Medium Voltage DC (MVDC) infrastructure serves as a platform for interconnecting renewable electric power generation, including wind and solar. Abundant loads such as industrial facilities, data centers, and electric vehicle charging stations (EVCS) can also be powered using MVDC technology. MVDC networks are expected to improve efficiency by serving as an additional layer between the transmission and distribution level voltages for which generation sources and loads could directly connect with smaller rated power conversion equipment. This paper investigates an EVCS powered by a MVDC bus. A bidirectional DC-DC converter with appropriate controls serves as the interface between the EVCS and MVDC bus. Two scenarios are investigated for testing and comparing EVCS operation: 1) EVCS power supplied by the interconnected MVDC model and 2) EVCS power supplied by an equivalent voltage source. Comparisons between both are discussed. The CCM/DCM buck mode operation of the bidirectional DC-DC converter is explored as well as the system isolation benefits that come with its use.

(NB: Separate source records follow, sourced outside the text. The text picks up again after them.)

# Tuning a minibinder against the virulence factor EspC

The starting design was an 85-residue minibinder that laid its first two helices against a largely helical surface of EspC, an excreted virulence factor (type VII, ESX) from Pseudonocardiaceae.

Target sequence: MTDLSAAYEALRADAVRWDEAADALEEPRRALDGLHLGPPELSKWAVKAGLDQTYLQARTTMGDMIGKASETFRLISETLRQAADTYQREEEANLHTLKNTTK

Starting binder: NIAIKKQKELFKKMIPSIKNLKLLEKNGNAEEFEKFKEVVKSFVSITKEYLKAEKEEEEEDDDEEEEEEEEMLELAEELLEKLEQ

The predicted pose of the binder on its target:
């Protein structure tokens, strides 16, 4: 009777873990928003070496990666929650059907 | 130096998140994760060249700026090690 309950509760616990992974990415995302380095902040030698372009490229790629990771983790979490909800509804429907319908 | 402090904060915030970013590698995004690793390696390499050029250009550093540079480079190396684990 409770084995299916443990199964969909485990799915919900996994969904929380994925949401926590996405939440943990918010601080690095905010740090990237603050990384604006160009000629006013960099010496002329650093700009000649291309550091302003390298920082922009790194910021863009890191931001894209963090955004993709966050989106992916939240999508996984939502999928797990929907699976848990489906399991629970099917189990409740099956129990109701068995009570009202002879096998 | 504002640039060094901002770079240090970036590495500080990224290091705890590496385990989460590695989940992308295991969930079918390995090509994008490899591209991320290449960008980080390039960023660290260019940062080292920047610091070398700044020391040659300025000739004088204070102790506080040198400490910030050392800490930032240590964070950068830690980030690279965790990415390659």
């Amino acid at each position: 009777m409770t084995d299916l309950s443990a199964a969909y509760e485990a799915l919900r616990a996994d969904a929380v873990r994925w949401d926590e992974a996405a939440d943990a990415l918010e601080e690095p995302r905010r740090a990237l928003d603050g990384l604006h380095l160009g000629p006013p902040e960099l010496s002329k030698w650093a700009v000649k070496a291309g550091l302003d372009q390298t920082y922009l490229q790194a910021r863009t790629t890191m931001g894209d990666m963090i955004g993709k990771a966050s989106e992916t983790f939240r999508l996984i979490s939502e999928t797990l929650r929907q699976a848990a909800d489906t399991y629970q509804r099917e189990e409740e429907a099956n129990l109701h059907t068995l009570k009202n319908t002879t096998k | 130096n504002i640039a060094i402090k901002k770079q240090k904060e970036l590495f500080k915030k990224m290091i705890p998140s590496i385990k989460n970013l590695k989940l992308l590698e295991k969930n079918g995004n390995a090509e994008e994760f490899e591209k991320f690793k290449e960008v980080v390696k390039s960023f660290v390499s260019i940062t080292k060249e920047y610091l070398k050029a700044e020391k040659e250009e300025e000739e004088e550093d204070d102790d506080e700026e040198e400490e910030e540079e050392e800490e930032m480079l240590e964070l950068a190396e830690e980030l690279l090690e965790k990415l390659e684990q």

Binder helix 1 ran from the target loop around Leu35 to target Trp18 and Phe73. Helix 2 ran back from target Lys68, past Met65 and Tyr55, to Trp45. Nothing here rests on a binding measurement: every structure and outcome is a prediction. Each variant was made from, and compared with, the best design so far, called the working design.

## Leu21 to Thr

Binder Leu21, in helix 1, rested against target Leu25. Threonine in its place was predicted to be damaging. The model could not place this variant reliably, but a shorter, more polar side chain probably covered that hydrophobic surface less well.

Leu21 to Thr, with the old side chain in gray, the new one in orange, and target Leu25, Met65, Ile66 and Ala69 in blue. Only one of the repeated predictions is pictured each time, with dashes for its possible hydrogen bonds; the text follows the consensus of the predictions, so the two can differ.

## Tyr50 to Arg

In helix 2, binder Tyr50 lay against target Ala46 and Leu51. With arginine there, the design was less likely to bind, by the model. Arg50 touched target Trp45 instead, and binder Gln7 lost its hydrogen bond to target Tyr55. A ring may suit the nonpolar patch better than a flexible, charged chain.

Analysis of an Offshore Medium Voltage DC Microgrid Environment - Part II: Communication Network Architecture

The microgrid is a conceptual solution proposed as a plug-and-play interface for various types of renewable generation resources and loads. The high-level technical challenges associated with microgrids include (1) operation modes and transitions that comply with IEEE1547 and (2) control architecture and communication. In Part I, the emphasis is on the design of an electrical control architecture for an offshore oil drilling platform powered by wind generation. Engineering a distributed control system having safety critical features, requiring real-time performance is challenging. In this follow-up article we introduce the communication framework for the microgrid scenario under investigation. In all communication networks, scholastic delays and performance are inherent. The only feasible approach is to put bounds on the random processes, qualitatively define the worst cases, and build the distributed control system to be resilient enough to tolerate those behaviors. This is the approach taken by this paper. We propose a communication architecture, discuss performances requirements of the sub-systems, and layout network solutions meeting those specifications.

Analysis of an offshore medium voltage DC microgrid environment — Part I: Power sharing controller design

The AC microgrid is proposed as a plug-and-play interface for various types of renewable generation resources. The fundamental microgrid requirements include the capability of operating in islanding mode and/or grid connected modes. The high-level technical challenges associated with microgrids include (1) operation modes and transitions that comply with IEEE1547 and (2) control architecture and communication. Proposed control layers and respective functions have been defined in the microgrid literature. These layers include the primary, secondary and tertiary control. In this work, the focus is on the design of a power management secondary control for an offshore DC microgrid serving induction motor drives. The power is managed through a secondary controller to adjust the power delivered through bidirectional DC/DC converters, which intertie with the inverters connected to the machine loads. Simulations in Matlab/Simulink demonstrate the system performance under a mechanical torque step change for one motor drive unit with other conditions fixed. Part I of the concept emphasizes the electrical layout and part II, a communication layout of the offshore platform is described.